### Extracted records
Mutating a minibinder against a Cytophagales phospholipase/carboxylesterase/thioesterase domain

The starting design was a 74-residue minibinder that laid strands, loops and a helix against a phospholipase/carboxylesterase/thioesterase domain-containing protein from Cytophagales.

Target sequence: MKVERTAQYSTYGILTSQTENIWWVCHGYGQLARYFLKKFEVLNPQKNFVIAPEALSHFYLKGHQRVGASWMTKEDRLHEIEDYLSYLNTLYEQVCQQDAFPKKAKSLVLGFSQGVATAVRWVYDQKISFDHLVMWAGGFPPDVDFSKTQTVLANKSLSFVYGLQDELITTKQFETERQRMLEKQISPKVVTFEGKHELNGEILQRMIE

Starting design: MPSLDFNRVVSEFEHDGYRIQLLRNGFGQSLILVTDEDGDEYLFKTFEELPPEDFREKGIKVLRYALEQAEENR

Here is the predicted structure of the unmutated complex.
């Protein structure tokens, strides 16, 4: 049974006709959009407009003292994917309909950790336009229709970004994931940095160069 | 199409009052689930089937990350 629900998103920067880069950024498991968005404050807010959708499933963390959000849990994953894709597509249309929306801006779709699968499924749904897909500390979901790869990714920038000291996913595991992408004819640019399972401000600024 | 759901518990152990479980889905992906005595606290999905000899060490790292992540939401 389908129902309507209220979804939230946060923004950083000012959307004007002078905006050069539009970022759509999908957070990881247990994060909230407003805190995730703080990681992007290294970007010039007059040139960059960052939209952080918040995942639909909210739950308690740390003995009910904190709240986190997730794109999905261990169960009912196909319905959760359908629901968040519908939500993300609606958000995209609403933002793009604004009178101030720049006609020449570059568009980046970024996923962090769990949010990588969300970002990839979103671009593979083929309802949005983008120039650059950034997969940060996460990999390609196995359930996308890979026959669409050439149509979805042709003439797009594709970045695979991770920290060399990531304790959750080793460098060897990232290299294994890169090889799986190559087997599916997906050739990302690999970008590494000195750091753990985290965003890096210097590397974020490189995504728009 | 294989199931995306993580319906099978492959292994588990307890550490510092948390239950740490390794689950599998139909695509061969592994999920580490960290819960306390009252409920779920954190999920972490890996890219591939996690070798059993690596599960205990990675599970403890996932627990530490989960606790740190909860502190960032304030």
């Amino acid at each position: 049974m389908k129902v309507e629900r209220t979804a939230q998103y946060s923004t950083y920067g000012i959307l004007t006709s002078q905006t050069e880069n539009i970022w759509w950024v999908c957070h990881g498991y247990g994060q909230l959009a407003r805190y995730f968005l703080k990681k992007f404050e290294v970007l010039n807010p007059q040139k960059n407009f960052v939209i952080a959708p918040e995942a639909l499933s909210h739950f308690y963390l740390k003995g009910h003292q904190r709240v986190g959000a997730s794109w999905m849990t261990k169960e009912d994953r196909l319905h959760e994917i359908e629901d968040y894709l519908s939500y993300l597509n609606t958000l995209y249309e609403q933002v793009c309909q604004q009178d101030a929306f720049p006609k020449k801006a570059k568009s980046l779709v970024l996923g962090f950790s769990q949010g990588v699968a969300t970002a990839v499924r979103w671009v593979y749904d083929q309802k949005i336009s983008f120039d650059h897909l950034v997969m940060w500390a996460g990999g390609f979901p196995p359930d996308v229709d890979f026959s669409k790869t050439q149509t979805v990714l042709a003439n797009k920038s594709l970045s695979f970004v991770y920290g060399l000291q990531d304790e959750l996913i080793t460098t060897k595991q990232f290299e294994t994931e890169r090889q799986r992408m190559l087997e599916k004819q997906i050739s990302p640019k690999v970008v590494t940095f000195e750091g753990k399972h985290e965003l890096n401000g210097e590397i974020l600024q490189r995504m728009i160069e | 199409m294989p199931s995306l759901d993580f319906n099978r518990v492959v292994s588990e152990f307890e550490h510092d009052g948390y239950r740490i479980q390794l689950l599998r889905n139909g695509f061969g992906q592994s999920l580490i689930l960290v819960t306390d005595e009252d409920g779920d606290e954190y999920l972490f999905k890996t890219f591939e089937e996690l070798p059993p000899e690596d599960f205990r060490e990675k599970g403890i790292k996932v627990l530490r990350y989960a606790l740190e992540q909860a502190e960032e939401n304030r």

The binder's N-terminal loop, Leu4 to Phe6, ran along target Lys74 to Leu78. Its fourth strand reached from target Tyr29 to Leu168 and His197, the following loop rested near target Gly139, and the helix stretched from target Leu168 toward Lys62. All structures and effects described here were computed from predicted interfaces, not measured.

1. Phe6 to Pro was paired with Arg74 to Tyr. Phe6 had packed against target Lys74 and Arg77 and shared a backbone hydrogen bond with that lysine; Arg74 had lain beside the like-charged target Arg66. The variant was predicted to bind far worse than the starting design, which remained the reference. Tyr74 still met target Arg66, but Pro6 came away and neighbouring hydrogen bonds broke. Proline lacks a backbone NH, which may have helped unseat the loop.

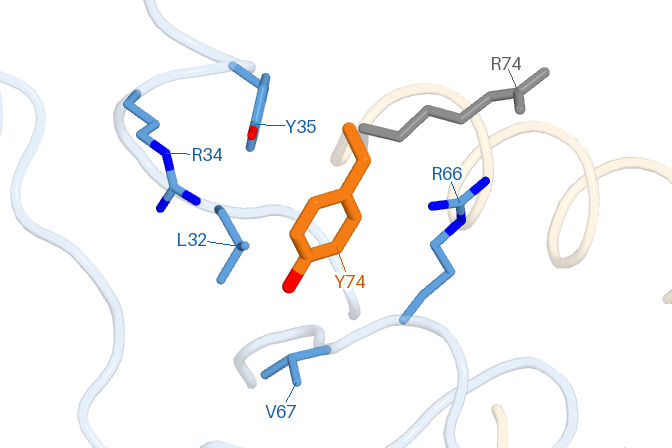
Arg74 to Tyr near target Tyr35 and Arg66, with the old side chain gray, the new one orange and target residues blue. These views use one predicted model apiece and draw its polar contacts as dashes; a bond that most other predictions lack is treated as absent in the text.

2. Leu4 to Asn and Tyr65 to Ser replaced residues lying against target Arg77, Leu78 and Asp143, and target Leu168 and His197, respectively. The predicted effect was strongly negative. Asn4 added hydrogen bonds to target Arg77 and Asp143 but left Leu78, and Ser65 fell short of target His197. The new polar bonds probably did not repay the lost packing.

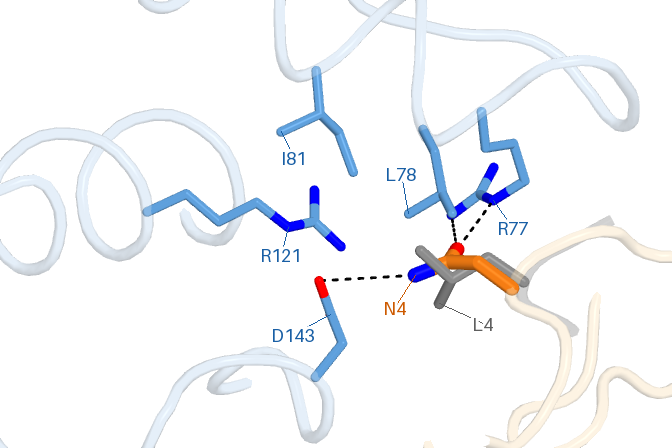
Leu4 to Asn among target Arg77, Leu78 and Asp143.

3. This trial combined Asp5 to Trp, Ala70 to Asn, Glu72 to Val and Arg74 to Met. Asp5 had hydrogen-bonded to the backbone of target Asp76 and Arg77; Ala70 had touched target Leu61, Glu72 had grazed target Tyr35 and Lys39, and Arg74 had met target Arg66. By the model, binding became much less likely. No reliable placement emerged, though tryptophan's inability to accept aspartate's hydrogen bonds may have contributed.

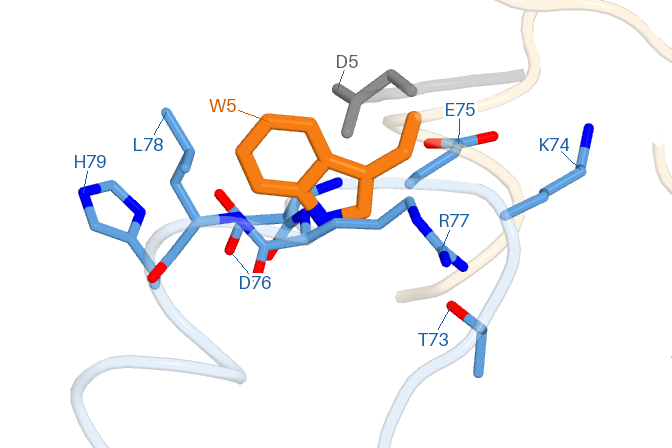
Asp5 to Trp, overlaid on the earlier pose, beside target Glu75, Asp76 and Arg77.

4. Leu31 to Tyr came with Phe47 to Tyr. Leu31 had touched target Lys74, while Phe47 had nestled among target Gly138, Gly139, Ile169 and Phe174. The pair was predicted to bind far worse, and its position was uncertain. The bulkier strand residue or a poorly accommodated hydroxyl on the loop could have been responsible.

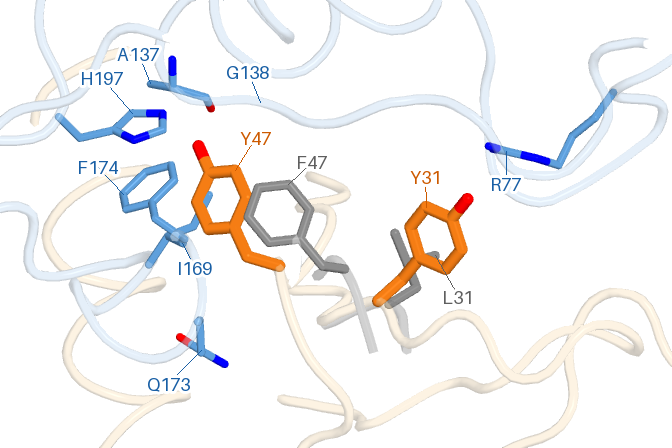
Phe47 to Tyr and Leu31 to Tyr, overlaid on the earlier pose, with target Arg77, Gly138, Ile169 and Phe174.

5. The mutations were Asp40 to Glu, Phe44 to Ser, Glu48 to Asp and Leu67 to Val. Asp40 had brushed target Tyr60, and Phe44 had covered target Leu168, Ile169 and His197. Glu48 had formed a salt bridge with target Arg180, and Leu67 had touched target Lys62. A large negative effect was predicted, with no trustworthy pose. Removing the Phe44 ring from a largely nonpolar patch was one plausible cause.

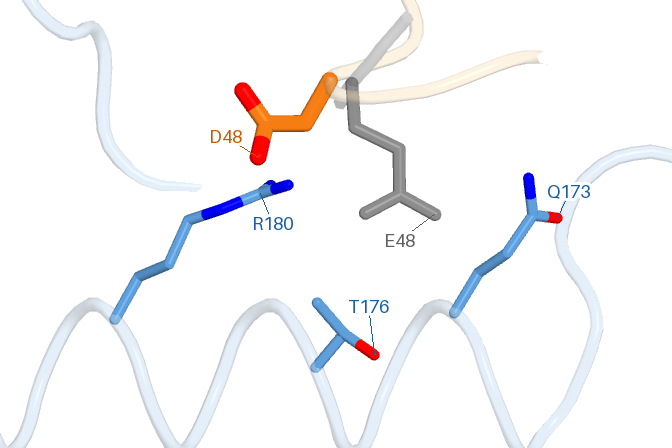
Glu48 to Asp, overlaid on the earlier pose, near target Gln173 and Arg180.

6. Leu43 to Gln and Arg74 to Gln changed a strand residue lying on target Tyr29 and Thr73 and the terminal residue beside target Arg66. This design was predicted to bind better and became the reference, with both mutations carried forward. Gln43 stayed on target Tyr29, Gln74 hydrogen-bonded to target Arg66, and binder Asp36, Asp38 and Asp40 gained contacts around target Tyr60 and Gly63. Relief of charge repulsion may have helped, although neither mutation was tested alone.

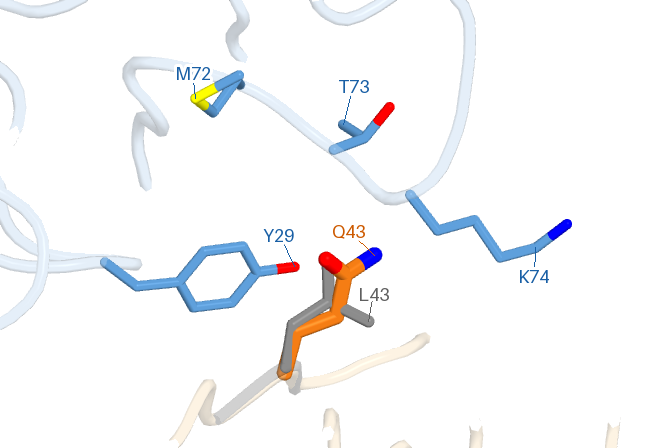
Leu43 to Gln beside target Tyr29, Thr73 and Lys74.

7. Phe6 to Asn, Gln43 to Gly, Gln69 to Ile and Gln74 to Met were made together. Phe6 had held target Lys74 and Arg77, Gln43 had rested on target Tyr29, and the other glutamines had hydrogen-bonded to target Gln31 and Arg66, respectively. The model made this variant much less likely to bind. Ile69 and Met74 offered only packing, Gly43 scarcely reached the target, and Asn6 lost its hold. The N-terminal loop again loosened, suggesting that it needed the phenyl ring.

### Problem to work on
Copy only these lines from the records above, exactly: the one with "3. This trial", the one with "Phe47 to Tyr and", and those between. Skip the pictures.

### Expected output
3. This trial combined Asp5 to Trp, Ala70 to Asn, Glu72 to Val and Arg74 to Met. Asp5 had hydrogen-bonded to the backbone of target Asp76 and Arg77; Ala70 had touched target Leu61, Glu72 had grazed target Tyr35 and Lys39, and Arg74 had met target Arg66. By the model, binding became much less likely. No reliable placement emerged, though tryptophan's inability to accept aspartate's hydrogen bonds may have contributed.

Asp5 to Trp, overlaid on the earlier pose, beside target Glu75, Asp76 and Arg77.

4. Leu31 to Tyr came with Phe47 to Tyr. Leu31 had touched target Lys74, while Phe47 had nestled among target Gly138, Gly139, Ile169 and Phe174. The pair was predicted to bind far worse, and its position was uncertain. The bulkier strand residue or a poorly accommodated hydroxyl on the loop could have been responsible.

Phe47 to Tyr and Leu31 to Tyr, overlaid on the earlier pose, with target Arg77, Gly138, Ile169 and Phe174.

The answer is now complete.